— Assigned task —
Transcribe exactly each line of the entries, from the opening line to the line with "The target is", with both of those lines included.

— Listed entries —
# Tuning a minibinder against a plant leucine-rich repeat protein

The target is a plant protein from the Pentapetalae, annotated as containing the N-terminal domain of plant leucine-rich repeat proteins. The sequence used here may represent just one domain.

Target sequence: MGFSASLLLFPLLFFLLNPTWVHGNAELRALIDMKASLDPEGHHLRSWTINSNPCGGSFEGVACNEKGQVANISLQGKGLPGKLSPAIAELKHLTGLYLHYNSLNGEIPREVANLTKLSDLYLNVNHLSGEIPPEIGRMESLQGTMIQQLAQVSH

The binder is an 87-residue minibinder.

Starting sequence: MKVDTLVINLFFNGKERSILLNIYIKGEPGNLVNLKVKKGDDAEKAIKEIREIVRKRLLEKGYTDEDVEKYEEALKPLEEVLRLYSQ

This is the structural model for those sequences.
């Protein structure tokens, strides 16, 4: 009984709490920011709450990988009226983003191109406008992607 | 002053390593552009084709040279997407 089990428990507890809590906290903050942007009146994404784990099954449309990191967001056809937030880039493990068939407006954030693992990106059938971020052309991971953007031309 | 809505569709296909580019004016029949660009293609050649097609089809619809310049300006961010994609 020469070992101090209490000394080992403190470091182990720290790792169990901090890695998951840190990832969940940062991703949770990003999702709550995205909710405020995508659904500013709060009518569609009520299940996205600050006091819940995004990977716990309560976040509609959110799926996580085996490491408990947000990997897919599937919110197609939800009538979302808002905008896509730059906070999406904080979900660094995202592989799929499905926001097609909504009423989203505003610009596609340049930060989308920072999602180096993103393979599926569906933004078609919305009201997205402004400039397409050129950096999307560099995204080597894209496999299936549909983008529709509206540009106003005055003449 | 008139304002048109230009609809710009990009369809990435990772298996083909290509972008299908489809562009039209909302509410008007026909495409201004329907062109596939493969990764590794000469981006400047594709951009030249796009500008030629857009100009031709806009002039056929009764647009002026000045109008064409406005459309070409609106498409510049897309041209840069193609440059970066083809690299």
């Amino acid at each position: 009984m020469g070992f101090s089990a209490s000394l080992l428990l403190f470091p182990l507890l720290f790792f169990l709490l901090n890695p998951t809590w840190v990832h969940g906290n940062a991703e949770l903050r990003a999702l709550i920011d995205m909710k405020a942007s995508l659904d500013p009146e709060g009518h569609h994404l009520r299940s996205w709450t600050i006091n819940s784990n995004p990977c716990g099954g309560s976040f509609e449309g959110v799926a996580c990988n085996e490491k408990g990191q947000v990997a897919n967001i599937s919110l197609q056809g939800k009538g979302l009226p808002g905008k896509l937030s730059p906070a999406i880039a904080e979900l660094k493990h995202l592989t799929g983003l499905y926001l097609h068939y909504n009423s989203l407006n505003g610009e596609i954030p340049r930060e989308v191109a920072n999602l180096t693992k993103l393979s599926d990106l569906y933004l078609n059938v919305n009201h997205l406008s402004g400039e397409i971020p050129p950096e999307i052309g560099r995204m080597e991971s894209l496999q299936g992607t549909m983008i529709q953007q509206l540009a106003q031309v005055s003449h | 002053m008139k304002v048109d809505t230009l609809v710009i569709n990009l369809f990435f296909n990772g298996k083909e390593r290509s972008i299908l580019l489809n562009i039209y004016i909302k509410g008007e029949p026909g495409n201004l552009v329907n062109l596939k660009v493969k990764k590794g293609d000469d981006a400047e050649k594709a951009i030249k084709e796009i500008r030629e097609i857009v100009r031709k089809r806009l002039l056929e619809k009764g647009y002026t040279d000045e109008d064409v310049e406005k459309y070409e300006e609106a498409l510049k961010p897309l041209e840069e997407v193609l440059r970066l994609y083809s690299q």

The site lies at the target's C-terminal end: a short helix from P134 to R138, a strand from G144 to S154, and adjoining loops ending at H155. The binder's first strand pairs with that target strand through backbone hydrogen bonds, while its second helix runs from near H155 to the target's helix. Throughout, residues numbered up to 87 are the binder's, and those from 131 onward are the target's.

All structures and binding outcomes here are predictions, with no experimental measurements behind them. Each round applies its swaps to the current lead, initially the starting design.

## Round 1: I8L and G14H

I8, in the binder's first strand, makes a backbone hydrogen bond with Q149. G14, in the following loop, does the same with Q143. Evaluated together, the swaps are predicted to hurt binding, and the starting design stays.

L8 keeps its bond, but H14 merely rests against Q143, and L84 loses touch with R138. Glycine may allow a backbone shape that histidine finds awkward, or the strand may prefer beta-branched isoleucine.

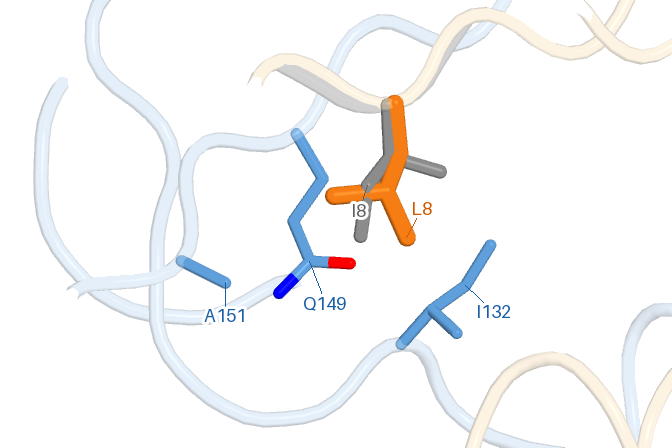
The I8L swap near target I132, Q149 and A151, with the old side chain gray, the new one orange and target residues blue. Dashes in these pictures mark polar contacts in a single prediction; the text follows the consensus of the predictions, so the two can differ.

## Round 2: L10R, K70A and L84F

— Task response —
# Tuning a minibinder against a plant leucine-rich repeat protein

The target is a plant protein from the Pentapetalae, annotated as containing the N-terminal domain of plant leucine-rich repeat proteins. The sequence used here may represent just one domain.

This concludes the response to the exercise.